Quebec'teki G7 toplantısından önce, bunun bir bölünmeyle değil, geçici farklılıklarla ilgili olduğunu umabiliriz. Ancak Amerikan başkanının zirvenin nihai bildirisini imzalamayı reddetmesi eşi görülmemiş bir olay. Sonuçta, Amerika Birleşik Devletleri her zaman GXNUMX'nin politikasını belirlemiştir ve katılımcı ülkeler belirtilen yolu izlemiştir.
Bu davranışın nedeni oldukça anlaşılır, piyasalar için verilen mücadele ve Trump'ın korumacı politikaları. Açıkça Amerikan imalatçılarının çıkarları için lobi yapıyor ve onları dünya çapında önceliklendiriyor.

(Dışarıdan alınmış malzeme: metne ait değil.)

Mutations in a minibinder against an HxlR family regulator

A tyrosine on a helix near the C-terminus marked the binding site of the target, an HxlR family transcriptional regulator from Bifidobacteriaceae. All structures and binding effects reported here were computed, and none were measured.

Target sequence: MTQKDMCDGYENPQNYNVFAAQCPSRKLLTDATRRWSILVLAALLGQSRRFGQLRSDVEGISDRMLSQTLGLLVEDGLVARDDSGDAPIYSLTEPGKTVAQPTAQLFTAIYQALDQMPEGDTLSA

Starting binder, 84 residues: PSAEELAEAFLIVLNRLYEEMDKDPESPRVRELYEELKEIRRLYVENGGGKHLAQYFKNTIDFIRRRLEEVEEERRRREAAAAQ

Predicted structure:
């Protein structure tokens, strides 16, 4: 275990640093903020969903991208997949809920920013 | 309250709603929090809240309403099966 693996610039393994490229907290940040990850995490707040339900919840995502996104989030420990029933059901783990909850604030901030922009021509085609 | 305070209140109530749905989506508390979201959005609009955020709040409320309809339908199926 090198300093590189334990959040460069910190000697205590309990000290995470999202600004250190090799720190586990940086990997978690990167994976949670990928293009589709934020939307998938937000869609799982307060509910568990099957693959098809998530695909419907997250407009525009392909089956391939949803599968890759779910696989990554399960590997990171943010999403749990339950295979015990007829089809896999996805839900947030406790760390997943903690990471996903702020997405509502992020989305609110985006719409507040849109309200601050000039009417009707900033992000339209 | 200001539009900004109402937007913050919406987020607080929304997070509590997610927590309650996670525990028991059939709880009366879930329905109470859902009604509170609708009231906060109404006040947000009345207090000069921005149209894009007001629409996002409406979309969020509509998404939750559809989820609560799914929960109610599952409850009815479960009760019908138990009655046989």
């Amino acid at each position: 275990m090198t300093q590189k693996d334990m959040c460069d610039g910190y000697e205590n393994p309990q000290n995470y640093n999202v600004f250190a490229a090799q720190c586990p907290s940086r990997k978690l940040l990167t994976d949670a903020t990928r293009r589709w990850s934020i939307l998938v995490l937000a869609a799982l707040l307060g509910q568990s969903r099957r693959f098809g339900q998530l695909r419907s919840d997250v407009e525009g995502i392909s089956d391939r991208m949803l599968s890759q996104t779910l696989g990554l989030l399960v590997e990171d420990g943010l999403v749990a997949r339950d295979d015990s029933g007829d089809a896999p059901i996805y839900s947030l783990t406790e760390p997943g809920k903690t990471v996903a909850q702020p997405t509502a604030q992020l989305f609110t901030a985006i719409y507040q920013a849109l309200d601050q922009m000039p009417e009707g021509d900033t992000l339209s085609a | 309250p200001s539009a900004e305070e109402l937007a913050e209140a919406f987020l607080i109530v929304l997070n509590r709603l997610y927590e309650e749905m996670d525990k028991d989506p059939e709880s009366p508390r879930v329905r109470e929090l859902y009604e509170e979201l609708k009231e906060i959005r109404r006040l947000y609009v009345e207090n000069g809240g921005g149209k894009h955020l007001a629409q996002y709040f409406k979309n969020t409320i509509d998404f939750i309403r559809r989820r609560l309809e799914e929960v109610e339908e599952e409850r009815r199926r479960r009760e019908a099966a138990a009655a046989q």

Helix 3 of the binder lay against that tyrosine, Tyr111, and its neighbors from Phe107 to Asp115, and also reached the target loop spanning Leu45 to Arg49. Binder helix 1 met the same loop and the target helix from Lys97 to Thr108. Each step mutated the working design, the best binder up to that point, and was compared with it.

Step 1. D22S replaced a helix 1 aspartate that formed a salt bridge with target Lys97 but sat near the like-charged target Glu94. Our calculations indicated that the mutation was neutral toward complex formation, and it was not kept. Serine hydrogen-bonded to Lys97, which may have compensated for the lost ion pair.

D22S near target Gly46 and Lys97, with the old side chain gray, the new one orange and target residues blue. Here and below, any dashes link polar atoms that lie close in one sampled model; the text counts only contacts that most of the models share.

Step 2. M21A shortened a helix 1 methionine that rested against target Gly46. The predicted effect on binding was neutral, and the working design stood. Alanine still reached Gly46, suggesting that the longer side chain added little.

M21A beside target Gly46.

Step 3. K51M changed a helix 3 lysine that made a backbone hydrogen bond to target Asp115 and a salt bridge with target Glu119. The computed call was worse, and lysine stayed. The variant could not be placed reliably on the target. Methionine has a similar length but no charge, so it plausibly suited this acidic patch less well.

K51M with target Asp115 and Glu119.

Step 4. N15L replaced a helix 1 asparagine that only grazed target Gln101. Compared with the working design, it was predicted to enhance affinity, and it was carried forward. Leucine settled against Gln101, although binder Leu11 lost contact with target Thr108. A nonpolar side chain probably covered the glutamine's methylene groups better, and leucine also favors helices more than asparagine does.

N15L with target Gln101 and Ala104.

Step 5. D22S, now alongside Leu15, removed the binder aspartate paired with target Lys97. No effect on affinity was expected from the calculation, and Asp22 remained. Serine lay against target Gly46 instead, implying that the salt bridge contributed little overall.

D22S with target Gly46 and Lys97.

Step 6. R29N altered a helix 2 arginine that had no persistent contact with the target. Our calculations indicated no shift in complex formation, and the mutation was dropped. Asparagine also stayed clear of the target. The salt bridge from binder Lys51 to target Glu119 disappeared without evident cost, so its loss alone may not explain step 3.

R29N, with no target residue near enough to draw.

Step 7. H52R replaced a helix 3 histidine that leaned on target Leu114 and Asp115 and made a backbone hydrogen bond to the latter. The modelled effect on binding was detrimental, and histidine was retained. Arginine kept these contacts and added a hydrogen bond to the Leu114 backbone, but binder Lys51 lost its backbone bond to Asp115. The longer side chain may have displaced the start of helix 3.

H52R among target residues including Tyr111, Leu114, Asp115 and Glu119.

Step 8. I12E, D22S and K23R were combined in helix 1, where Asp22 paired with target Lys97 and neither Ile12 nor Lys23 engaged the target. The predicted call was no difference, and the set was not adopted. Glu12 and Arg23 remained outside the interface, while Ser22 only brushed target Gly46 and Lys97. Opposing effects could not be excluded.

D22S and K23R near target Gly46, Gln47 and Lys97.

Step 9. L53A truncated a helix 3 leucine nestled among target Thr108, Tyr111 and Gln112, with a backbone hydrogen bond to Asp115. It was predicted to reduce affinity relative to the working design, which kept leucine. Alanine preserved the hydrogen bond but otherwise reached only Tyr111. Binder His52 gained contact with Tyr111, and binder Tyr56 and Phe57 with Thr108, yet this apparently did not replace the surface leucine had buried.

Ama burada daha derin bir sebep de var. Gerçek şu ki, Trump küresel politikanın şefi olarak adlandırılamaz. Tam tersine, geleneksel, endüstriyel Amerika'nın bir temsilcisidir. Rakibi Hillary Clinton ve selefi Barack Obama olan küreselci yönün temsilcilerinin 2016 seçimlerini kazanmayı başardı.
Ancak Batı dünyasının geri kalanı eski politikayı izlemeye devam ediyor. G7 ülkelerinin neredeyse her lideri, küresel finans elitinin bir proteini ve çıkarlarını ifade ediyor. Onunla açık bir çatışmaya giren Trump, bu "uyumlu koro" dan çıkarıldı. Belki de şimdi modern dünyanın iki karşıt kutbunun oluşumuna tanık oluyoruz. "Sanayiciler" ile "küreselciler" arasındaki çatışmanın, XNUMX. yüzyılda sosyalist ve kapitalist dünyalar arasındaki çatışmadan daha az sert olmaması mümkündür.

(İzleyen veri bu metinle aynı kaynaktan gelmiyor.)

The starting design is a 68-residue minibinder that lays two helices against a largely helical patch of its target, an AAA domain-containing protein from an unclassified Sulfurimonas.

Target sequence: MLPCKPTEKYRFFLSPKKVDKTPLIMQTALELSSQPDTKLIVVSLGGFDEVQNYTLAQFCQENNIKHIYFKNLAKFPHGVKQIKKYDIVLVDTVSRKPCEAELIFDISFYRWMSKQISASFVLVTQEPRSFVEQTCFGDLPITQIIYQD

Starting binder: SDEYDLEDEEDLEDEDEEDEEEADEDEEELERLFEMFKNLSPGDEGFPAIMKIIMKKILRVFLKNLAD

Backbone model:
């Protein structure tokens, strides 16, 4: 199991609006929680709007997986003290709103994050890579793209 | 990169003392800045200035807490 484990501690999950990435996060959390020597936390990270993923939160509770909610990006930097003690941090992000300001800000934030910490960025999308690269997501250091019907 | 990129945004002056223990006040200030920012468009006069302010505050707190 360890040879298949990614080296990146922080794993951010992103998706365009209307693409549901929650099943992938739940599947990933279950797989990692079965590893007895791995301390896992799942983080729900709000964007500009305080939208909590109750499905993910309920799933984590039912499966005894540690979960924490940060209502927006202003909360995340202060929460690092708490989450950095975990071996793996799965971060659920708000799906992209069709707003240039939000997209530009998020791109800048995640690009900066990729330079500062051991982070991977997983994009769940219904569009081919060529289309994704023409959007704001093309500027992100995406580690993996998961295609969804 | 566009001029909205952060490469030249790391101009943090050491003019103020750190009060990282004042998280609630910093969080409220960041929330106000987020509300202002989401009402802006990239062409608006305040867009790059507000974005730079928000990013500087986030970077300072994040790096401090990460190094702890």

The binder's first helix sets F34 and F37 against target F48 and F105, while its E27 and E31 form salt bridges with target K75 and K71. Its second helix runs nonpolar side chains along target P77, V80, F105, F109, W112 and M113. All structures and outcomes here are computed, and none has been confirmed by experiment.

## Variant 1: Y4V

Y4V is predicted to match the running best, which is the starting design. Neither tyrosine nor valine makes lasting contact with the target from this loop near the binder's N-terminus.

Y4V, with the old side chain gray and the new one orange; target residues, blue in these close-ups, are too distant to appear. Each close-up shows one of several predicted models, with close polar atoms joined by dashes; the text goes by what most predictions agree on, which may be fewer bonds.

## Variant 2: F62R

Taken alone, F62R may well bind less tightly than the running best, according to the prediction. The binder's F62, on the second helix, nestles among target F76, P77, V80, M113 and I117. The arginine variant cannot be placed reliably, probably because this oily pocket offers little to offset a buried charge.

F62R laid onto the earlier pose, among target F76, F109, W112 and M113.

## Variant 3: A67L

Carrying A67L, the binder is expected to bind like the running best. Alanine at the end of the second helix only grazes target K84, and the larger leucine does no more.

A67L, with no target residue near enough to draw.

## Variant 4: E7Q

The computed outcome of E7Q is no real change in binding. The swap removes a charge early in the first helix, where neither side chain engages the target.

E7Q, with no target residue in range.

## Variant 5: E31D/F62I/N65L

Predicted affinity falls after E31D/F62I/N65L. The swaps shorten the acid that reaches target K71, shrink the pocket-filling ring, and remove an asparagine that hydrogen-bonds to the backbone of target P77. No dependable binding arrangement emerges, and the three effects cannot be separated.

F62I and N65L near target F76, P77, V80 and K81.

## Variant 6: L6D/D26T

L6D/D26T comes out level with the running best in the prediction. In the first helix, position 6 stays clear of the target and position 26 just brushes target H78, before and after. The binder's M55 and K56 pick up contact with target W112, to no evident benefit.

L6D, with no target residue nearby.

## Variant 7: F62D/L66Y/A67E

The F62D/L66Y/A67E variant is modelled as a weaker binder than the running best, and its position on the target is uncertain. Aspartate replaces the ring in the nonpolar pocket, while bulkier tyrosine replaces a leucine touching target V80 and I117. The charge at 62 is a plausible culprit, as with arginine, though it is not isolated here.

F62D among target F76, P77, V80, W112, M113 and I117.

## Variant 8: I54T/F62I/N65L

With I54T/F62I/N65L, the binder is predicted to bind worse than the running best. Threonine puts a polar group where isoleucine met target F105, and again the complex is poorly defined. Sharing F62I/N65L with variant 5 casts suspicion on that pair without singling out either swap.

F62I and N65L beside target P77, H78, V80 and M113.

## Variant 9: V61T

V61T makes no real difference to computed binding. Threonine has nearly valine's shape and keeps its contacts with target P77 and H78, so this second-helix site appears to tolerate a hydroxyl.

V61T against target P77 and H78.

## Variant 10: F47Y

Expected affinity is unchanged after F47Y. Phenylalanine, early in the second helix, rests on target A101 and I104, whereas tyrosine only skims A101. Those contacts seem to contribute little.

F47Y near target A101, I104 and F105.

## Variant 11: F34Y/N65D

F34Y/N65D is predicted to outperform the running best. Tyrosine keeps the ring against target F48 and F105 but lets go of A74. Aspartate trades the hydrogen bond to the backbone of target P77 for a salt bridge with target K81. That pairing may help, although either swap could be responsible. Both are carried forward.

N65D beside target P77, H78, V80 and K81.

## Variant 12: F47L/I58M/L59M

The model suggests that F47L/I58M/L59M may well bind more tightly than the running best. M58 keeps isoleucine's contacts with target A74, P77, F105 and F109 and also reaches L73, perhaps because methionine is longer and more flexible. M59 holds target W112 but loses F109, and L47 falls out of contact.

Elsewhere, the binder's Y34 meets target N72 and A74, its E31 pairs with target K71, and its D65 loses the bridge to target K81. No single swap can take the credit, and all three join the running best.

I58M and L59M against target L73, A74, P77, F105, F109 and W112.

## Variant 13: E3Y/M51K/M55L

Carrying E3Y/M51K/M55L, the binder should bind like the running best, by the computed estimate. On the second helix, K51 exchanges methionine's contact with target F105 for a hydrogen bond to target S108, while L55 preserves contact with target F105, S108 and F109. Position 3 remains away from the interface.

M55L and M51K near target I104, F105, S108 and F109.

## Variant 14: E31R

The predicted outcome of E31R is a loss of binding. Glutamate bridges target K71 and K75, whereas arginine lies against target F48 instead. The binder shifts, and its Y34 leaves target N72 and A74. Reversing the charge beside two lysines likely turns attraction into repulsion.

Sorun şu ki küreselci fikir kendini tüketti ve Trump ve destekçileri yeni bir şey önermiyorlar. Sadece geçmişe, eski güzel kapitalizme geri dönmek istiyorlar.
Görünüşe göre tüm bunlar, "kolektif Batı" nın dünyanın hükümdarı olduğu mevcut dünya düzeninin yıkılmasına yol açacak. Belki dünya daha renkli hale gelecek. Birkaç dünya sistemi paralel olarak var olacak ve hiçbirinin diğerlerine göre önceliği olmayacak. Örneğin küreselci, kapitalist, İslami, komünist ve diğer bazı sistemler.
Bu öngörülemeyen koşullarda Rusya'yı neyin beklediğini söylemek zor. Dünyanın resmini değiştirmesi sonucu hem büyük faydalar hem de ciddi sorunlar elde edebilir. Her durumda, dünyanın bir daha asla aynı olmayacağını anlamalısınız.